忽略开头写有文字的两、三页,亚理翻到空白页。
□
五月二十五日
我做了一场梦。
梦到白兔在奔跑。蜥蜴比尔告诉我暗号是「那蛇鲨原来是一只布吉姆」。蛋头人遭到杀害。
「那蛇鲨原来是一只布吉姆」,这句暗号是什么意思?啊,不过在比尔说出口前,我就晓得下半句。难不成在那个世界,其实是人尽皆知的惯用语?果真如此,比尔实在不是普通的儍。
不行!这么晚了,得赶紧出发去大学。
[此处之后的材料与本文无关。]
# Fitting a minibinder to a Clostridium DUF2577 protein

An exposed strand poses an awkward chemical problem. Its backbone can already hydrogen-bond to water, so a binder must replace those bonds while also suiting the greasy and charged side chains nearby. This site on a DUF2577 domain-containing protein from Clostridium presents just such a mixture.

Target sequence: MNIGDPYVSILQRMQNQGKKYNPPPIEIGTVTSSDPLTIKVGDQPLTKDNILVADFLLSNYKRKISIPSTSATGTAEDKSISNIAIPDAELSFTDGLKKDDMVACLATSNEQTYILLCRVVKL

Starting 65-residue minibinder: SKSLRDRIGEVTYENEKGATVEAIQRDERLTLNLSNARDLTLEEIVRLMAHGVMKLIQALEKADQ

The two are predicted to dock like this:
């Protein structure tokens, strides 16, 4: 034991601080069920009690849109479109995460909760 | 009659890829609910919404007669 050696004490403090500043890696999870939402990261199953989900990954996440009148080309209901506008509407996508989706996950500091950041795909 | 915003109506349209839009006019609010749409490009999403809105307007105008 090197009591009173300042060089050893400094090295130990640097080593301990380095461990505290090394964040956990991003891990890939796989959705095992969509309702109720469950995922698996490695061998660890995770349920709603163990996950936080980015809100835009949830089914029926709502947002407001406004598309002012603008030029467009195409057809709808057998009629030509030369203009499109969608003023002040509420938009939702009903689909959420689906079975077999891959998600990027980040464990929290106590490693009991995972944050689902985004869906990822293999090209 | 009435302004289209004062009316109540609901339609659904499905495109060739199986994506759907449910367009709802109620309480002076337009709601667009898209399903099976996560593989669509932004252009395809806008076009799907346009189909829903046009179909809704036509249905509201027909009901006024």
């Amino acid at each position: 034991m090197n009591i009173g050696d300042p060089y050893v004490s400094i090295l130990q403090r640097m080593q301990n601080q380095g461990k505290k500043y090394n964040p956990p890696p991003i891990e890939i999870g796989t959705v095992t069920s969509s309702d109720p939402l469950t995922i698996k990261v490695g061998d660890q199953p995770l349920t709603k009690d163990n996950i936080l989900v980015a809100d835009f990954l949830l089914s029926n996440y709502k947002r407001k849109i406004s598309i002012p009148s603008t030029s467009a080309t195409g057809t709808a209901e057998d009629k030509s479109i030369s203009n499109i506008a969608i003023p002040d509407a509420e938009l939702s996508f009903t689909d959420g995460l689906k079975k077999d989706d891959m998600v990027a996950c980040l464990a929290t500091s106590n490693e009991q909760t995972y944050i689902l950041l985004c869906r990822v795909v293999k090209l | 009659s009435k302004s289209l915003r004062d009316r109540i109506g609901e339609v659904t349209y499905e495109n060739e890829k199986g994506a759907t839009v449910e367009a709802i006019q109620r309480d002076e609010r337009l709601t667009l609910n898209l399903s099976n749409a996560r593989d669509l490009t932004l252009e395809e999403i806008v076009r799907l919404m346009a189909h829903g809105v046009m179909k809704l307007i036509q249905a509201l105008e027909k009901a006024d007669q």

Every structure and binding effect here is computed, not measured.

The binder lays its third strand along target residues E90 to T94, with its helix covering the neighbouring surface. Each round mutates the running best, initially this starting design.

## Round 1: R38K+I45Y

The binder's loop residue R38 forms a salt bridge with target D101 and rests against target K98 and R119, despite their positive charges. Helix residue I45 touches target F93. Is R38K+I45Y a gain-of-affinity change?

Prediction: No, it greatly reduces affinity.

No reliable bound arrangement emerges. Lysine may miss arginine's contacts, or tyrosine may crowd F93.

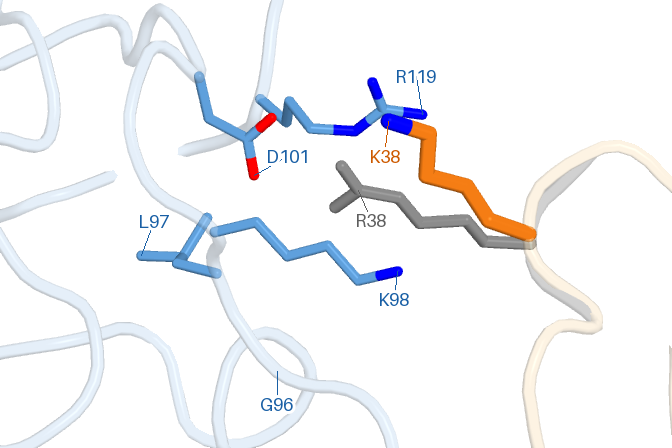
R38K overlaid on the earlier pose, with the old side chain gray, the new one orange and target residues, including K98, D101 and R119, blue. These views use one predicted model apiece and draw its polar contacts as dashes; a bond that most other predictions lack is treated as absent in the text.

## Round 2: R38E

今天好像是我预约使用实验仪器的日子?
亚理喂过宠物仓鼠,慌慌张张冲出门。
亚理抵达大学研究室时,建筑物内的情景异常慌乱。
平日难得露面的学校职员在走廊上小跑步,她还看见一些生面孔,连警察都出现。
「怎么回事?」亚理问大一届的研究生田中李绪。
「听说是中之岛研究室的王子去世了。」
「咦?」
亚理不禁怀疑自己的耳朵。她和中之岛研究室的博士生王子玉男不算亲近,顶多在研究会上交谈几句,但听到前一天活蹦乱跳的人突如其来的死讯,仍受到相当大的打击。
「我也吓一大跳。」
「是得急病吗?」
「毕竟他的绰号叫鸡蛋(注),体型圆滚滚,大伙恐怕都以为他有糖尿病或心血管疾病。不过,不对。听说他是从高处坠落。」
注:鸡蛋在日文中表记为「玉子」。
「高处坠落?他遇上空难,或什么意外吗?」
「不是的,他从顶楼摔下来。」
「难不成是自杀……」
「目前正在调查,根据目击者的描述,当时他坐在顶楼边缘,双腿晃来晃去。」
「有人看见事发经过?」
「对,所以立刻叫救护车,可惜还是迟了一步……刚刚附近又是救护车、又是警车,乱成一团。」
最近似乎发生过类似的情况,亚理突然闪过这个念头。是什么事?
「他大概不是自杀。」李绪突然小声道。
「你为何这么想?」
「他不是会自杀的类型啊。你不认为吗?」
「我和王子同学没那么熟……」
「那个人是做事漫不经心的类型,该说是不拘小节吗?像坐在顶楼边缘,也挺有他的风格。他可能根本不觉得危险。」
「你的意思是,那是他不小心造成的意外?」
「我不敢断言。总之,现在不适合做实验。」
「咦?这可不行,我今天预约了气相沉积仪,错过要再等三周。」
「哎呀,真是伤脑筋。不过,没办法,学校发出通知,宣告今天实验中止。」
「晚上也不行吗?」
「基本上,只有晚上的实验能获得准许。你现在申请也来不及吧?」
「那怎么办?」亚理垂头丧气,「这样赶不上学会发表。」
「要是非进行实验不可,去和其他预约这周的人交涉看看如何?时间不赶的人,说不定愿意让给你。」
「我试一试。」
亚理查过预约表格,挑出几个可能人选,然后到各间实验室绕一绕。
没几个学生和研究员在做实验,大多在谈论王子的死讯。有些人以手边工具做简单的实验,但亚理无法判断这是学校许可的,还是他们私下偷偷进行,她也不打算上前追问。此刻,亚理满脑子只有实验的事。尽管对王子感到不好意思,但她实在没空哀悼。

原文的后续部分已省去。